It wasn’t the kind of wedding you’d find on Pinterest.
The aisle runner was slightly crooked, one of the candles blew out halfway through the ceremony, and someone’s phone went off right as the bride started her vows.
But it’s the one I still remember.
There was no grand violin entrance or carefully rehearsed moment. The couple just stood there, both slightly shaking — not from nerves, but from something heavier. You could feel it in the air. A sort of raw, unfiltered honesty.
That’s the thing no one tells you when you’re planning a wedding:
people don’t remember the perfect details.

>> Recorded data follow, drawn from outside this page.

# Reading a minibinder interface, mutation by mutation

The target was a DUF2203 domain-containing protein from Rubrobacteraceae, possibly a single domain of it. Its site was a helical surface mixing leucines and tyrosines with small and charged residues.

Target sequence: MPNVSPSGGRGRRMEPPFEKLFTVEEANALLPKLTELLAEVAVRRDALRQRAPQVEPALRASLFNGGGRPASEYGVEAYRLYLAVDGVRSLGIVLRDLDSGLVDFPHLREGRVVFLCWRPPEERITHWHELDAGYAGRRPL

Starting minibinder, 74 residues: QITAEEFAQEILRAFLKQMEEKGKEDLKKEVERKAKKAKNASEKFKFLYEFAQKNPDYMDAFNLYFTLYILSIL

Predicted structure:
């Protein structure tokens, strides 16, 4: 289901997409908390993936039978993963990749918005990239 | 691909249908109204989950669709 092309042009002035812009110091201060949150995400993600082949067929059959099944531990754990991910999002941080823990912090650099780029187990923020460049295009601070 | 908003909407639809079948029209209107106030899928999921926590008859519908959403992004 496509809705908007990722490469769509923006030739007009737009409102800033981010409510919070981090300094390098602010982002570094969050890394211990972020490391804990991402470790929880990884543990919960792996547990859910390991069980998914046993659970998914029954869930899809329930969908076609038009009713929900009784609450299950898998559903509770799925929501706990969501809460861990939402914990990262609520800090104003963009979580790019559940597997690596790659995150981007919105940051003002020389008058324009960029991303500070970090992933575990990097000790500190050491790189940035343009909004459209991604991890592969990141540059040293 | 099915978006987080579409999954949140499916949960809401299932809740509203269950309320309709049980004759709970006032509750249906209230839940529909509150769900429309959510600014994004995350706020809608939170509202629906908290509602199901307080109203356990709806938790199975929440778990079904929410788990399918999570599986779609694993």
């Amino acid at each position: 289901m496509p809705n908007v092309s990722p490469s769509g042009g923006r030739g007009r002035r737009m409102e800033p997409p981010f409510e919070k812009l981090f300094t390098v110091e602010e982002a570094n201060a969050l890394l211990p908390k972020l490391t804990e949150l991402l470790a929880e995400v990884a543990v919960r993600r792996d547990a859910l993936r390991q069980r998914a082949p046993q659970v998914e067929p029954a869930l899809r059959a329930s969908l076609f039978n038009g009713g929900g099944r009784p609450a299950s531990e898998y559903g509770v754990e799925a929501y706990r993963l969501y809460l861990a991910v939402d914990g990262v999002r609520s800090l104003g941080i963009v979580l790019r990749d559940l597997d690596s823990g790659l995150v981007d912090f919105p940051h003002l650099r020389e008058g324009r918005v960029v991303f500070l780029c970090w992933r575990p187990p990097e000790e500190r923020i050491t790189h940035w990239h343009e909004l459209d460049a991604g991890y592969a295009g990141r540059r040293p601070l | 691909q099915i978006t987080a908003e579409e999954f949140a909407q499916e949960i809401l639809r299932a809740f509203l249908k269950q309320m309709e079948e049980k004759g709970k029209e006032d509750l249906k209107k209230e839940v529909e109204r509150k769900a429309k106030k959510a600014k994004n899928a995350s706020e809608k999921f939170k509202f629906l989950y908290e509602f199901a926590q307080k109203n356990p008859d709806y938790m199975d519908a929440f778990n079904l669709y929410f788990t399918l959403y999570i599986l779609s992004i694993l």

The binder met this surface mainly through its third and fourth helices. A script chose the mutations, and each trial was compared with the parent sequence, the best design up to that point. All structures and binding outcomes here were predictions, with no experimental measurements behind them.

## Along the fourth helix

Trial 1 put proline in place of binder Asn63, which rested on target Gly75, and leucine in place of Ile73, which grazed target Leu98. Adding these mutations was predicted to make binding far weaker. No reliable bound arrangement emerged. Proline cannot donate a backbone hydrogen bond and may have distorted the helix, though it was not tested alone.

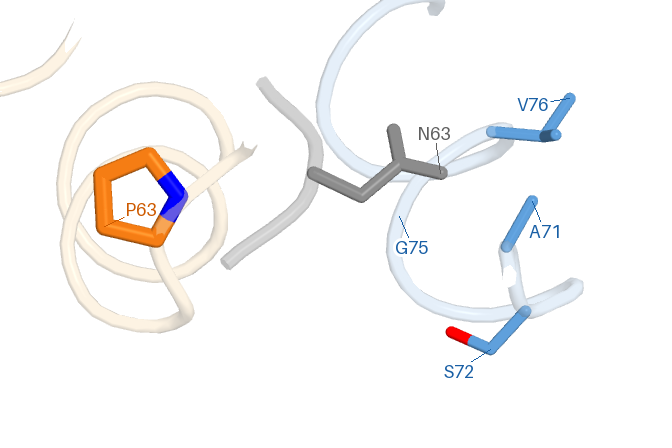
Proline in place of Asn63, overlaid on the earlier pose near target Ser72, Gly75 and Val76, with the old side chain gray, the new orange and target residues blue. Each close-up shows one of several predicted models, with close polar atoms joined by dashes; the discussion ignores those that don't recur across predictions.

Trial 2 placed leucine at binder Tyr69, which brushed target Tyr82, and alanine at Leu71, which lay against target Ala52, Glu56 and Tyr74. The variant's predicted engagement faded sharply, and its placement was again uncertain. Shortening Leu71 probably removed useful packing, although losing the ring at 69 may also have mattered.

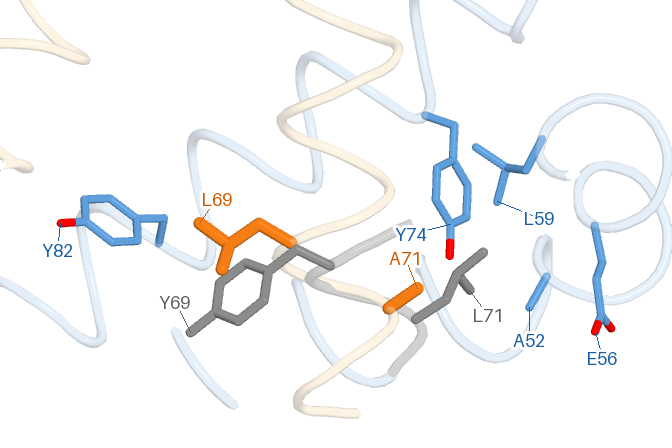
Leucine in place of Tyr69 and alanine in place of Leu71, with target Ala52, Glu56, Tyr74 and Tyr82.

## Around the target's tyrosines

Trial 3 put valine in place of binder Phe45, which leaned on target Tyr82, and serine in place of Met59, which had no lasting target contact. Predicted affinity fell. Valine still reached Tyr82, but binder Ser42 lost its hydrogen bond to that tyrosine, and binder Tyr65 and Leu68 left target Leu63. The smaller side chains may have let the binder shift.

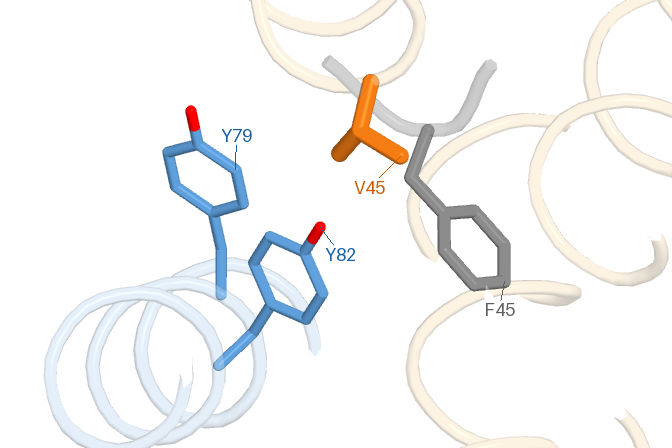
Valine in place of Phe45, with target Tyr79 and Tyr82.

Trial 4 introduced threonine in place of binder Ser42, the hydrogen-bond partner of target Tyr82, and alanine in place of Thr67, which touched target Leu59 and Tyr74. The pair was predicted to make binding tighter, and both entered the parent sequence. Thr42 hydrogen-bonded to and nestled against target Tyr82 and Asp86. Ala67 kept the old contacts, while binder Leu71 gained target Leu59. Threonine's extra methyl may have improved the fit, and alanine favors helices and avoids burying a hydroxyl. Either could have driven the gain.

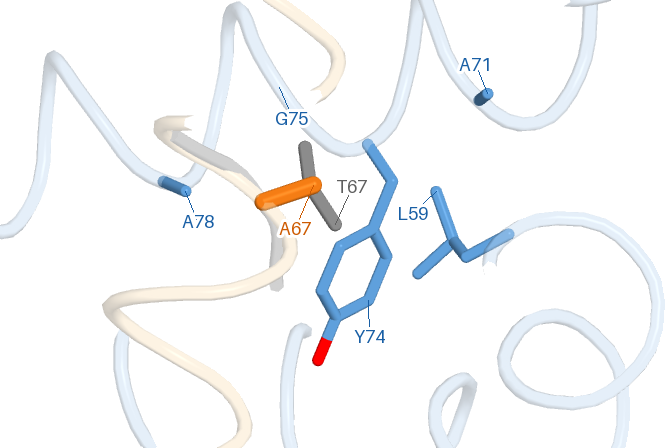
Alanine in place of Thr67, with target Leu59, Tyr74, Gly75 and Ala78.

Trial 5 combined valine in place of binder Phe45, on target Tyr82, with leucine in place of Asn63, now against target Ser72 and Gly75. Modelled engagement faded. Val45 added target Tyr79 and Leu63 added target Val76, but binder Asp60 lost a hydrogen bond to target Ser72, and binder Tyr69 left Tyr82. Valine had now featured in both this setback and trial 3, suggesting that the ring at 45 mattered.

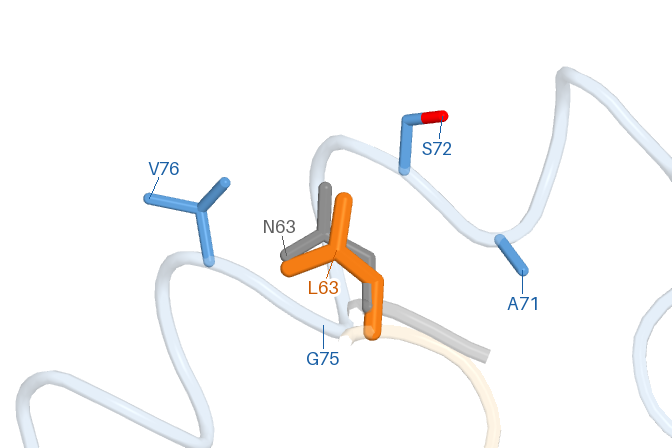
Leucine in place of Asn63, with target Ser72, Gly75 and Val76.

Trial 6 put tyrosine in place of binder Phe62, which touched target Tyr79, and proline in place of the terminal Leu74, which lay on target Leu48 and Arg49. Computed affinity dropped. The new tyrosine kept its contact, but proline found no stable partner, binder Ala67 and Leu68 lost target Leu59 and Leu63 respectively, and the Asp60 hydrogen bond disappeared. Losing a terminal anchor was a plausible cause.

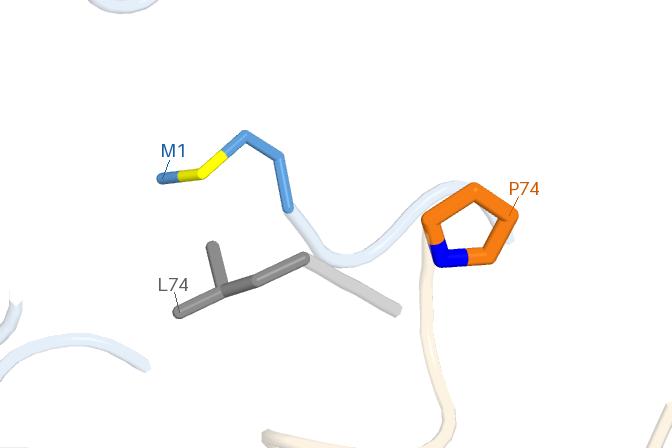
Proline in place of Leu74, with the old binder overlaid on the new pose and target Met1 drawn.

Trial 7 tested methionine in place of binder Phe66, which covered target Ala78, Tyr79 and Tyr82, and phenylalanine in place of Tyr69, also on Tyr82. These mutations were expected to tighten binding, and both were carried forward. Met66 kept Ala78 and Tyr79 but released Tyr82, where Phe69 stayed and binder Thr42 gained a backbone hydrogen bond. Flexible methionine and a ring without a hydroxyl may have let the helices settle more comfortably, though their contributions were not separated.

They remember how it felt to be there.
At this wedding, I sat next to an old woman who turned out to be the groom’s high school art teacher. She leaned over, mid-ceremony, and whispered, “He used to sketch her in the margins of his notebook before they even dated.”
She laughed, not out of amusement, but out of some quiet recognition.
That’s the kind of thread that holds things together — invisible, but strong.
Later, during dinner, there were no strict timelines. No DJ cutting people off. The bride’s little brother hijacked the mic to tell a story about how she once drove four hours just to bring him his forgotten art project. He cried halfway through, then made a joke about it. The crowd cried too, then laughed. All in the same breath.
You can’t plan that kind of moment.
The table settings weren’t symmetrical, but someone had hand-written each name card in gold ink. Some were smudged. No one cared. Actually, the smudge on mine made me weirdly sentimental. It meant someone held it. Touched it. Thought of me when writing it.
That’s what gets left out of the checklists and timelines.
You’ll find plenty of guides online about wedding décor trends, floral arrangements, or how to pose for the “perfect” photo. But almost no one tells you to plan for imperfection. To create space for the unexpected.
Because that’s where the good stuff lives. In the pauses. The awkward toasts. The song that wasn’t supposed to play but did. The wine stain someone never got out of their sleeve.
You want people to walk away saying, “That was so them.”
Not just, “That was pretty.”
So here’s what I’ve learned:
You don’t need a flawless wedding to make it unforgettable.
You need presence.
You need heart.
And if a few things go wrong along the way, maybe that’s exactly what makes it right.